Question

Let $\alpha =3{\sin }^{-1}\left(\frac{6}{11}\right)$ and $\beta =3{\cos }^{-1}\left(\frac{4}{9}\right)$ where the inverse trigonometric functions take only the principal values.
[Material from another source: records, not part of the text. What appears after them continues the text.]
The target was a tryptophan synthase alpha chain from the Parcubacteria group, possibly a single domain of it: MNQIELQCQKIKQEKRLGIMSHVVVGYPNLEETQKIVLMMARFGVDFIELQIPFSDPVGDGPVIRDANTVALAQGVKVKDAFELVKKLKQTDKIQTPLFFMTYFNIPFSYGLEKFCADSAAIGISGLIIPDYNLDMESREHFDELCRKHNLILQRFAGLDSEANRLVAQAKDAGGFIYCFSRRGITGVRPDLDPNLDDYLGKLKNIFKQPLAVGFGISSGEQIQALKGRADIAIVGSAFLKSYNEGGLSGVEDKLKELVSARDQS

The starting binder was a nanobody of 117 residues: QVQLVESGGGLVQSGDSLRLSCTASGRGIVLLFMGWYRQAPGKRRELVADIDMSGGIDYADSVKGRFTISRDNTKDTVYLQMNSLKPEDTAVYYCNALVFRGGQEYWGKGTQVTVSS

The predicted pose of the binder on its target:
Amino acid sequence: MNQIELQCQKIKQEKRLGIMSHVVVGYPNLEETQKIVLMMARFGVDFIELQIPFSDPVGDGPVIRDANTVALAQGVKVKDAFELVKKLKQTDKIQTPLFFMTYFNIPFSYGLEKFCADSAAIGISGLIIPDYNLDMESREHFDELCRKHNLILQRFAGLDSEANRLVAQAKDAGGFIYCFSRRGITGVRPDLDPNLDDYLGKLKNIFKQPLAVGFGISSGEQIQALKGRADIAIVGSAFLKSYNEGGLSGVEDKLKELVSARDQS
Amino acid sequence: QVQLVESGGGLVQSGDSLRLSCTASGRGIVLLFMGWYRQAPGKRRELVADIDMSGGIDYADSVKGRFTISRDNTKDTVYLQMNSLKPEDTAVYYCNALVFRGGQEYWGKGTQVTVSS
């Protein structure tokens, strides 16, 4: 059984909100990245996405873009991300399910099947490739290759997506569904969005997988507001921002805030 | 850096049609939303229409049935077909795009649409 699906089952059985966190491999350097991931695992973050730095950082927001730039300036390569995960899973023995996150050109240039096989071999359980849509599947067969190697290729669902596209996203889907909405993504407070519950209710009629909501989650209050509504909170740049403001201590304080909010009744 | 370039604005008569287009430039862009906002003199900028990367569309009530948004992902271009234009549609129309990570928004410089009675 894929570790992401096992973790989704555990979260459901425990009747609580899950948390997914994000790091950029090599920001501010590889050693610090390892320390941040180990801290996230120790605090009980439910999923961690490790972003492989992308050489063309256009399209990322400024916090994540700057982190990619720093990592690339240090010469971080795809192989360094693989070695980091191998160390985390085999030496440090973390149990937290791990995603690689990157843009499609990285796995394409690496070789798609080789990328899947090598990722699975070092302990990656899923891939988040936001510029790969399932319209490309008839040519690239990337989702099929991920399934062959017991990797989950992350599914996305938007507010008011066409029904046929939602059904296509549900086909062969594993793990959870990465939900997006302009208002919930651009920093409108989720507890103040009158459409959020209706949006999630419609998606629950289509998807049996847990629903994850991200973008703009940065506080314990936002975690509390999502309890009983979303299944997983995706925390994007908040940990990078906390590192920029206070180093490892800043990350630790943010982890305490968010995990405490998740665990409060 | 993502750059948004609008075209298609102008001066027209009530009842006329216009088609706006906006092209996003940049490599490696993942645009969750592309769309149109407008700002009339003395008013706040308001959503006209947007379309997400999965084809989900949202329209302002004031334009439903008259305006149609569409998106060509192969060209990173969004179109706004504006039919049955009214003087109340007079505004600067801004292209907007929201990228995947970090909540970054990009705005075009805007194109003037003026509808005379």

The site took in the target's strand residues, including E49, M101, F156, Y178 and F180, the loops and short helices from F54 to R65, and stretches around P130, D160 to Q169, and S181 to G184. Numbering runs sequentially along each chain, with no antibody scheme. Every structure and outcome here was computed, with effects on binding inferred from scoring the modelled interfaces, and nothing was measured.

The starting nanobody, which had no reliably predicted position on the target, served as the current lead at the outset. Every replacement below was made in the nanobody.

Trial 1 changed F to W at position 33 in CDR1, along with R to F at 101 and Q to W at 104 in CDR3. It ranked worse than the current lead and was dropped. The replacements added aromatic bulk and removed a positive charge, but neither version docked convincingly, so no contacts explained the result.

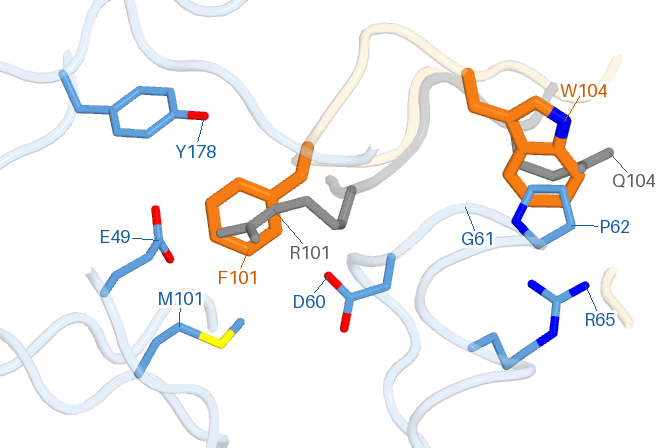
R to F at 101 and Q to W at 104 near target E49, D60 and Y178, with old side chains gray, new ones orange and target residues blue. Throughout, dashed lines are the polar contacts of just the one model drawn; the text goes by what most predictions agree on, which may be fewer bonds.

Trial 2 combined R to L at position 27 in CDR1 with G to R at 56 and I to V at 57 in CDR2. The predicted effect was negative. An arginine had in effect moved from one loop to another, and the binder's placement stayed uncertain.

Then

• A. $\cos \beta >0$
• B. $\sin \beta <0$
• C. $\cos (\alpha +\beta )>0$
• D. $\cos \alpha <0$

Answer 1

Answer: (B), (C), (D)

$\cos \alpha <0$

$\alpha =3{\sin }^{-1}\frac{6}{11},\beta =3{\cos }^{-1}\frac{4}{9}$
Since $3{\sin }^{-1}\frac{6}{11}>3{\sin }^{-1}\frac{1}{2}=\frac{\pi }{2},$
$\therefore \alpha >\frac{\pi }{2}$
$\therefore \cos \alpha <0$ and $\sin \alpha >0$

Now, $\beta =3{\cos }^{-1}\frac{4}{9}$
Since $\frac{4}{9}<\frac{1}{2},$
$\Rightarrow 3{\cos }^{-1}\frac{4}{9}>3{\cos }^{-1}\frac{1}{2}$
$\Rightarrow \beta >\pi$
$\therefore \cos \beta <0$ and $\sin \beta <0$
Now, $\alpha$ is slightly greater than $\frac{\pi }{2}$ and
$\beta$ is slightly greater than $\pi$.
$\therefore \cos (\alpha +\beta )>0$